What unemployment indicators are showing
The labor market is in a state of low churn: Hiring activity is running near 10-year lows and workers aren’t feeling confident enough to quit; however, employers, for the most part, are holding on to the workers they have.
Layoff activity hasn’t accelerated recently, according to weekly jobless claims data, layoff announcement reports, Worker Adjustment and Retraining Notification Act postings, and the government’s Job Openings and Labor Turnover Survey report.
On Wednesday, Challenger, Gray & Christmas released its latest report that tracks layoff announcements. In June, US-based employers announced 47,999 job cuts, marking a 49% decline from May and a 2% drop from June of last year.
Layoff announcements tend to decrease in June — a month when some companies’ fiscal year ends — and July, Challenger historical data shows.
Year to date, layoff announcements are running at the hottest rate since the pandemic and, before that, the Great Recession, Challenger noted.
However, a large chunk — nearly 40% — of the 744,308 announced cuts made in the first half of 2025 came from mass layoffs conducted by the Department of Government Efficiency initiative launched by the Trump administration with Elon Musk at the helm.
Still, plans can change, and announcements (or reported cuts) might not result in job losses.

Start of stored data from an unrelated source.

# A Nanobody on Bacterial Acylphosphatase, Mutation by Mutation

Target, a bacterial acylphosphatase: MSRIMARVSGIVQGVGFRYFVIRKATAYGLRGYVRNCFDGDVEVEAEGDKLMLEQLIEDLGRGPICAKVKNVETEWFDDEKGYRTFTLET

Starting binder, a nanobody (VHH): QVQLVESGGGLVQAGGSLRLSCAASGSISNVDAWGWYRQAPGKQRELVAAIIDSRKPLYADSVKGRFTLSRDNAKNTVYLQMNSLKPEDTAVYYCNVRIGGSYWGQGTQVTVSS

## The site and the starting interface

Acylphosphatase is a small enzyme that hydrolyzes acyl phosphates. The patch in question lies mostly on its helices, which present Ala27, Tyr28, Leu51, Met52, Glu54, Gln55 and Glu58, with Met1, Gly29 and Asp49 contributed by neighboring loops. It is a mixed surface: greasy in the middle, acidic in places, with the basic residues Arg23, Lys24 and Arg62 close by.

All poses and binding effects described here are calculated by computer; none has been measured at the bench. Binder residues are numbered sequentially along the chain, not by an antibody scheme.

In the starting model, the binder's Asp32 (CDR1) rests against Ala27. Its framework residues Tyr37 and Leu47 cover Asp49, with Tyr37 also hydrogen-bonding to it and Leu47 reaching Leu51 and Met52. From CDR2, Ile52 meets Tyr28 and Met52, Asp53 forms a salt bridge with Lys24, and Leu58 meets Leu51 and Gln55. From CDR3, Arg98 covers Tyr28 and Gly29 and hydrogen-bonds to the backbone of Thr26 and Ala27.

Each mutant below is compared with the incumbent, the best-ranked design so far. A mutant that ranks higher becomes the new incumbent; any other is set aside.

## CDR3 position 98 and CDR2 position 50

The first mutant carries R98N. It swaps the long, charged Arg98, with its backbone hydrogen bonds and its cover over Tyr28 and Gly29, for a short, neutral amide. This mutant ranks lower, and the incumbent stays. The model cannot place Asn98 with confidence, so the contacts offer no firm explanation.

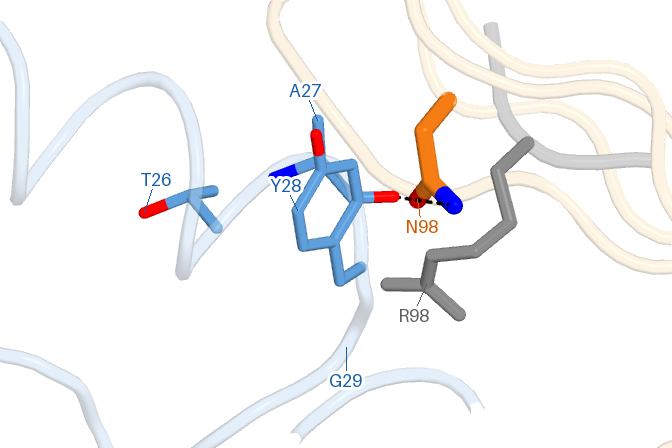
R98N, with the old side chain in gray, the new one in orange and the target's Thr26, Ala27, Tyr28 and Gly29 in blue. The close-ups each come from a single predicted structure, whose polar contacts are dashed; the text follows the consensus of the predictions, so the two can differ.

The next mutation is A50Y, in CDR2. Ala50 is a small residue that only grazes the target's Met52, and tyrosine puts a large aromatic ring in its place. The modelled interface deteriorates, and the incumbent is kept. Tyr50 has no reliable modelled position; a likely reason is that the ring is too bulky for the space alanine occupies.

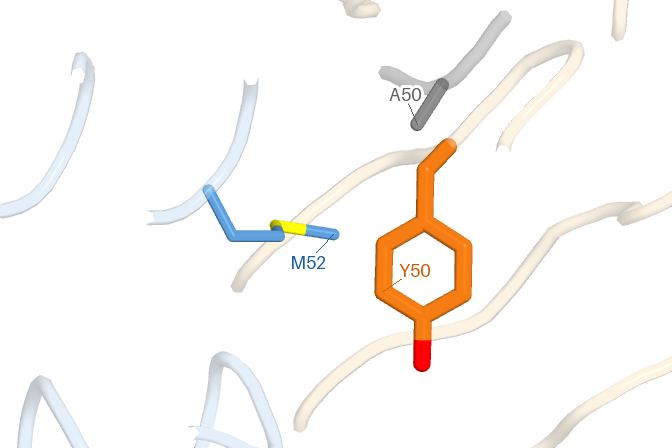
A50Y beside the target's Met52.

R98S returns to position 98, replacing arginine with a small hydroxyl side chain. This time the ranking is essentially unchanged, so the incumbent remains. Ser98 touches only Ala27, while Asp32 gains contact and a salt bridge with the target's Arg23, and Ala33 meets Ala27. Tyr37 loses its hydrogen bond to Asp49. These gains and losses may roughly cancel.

For example, not all federal workers were laid off immediately, some have been rehired, and other actions are being challenged in court.
Tuesday’s JOLTS data showed that layoffs fell in May from 1.79 million to 1.6 million, staying below pre-pandemic levels. The rate of layoffs remains near record lows.
The most recent jobless claims data will be released Thursday morning at the same time as the jobs report. First-time claims have slowly moved higher; however, continuing claims are running near four-year highs, indicating that people are having a harder time finding work.
“The early impacts of tariffs are just one drag on the job market,” Daniel Zhao, economist for Glassdoor, wrote last month. “A bevy of other headwinds are accumulating including federal layoffs and funding cuts, slowing immigration and revocation of TPS work authorization, high interest rates, and more. While each alone would be too small to cause a recession, the combination of headwinds risks decelerating the job market just before the full weight of the tariff shock arrives.”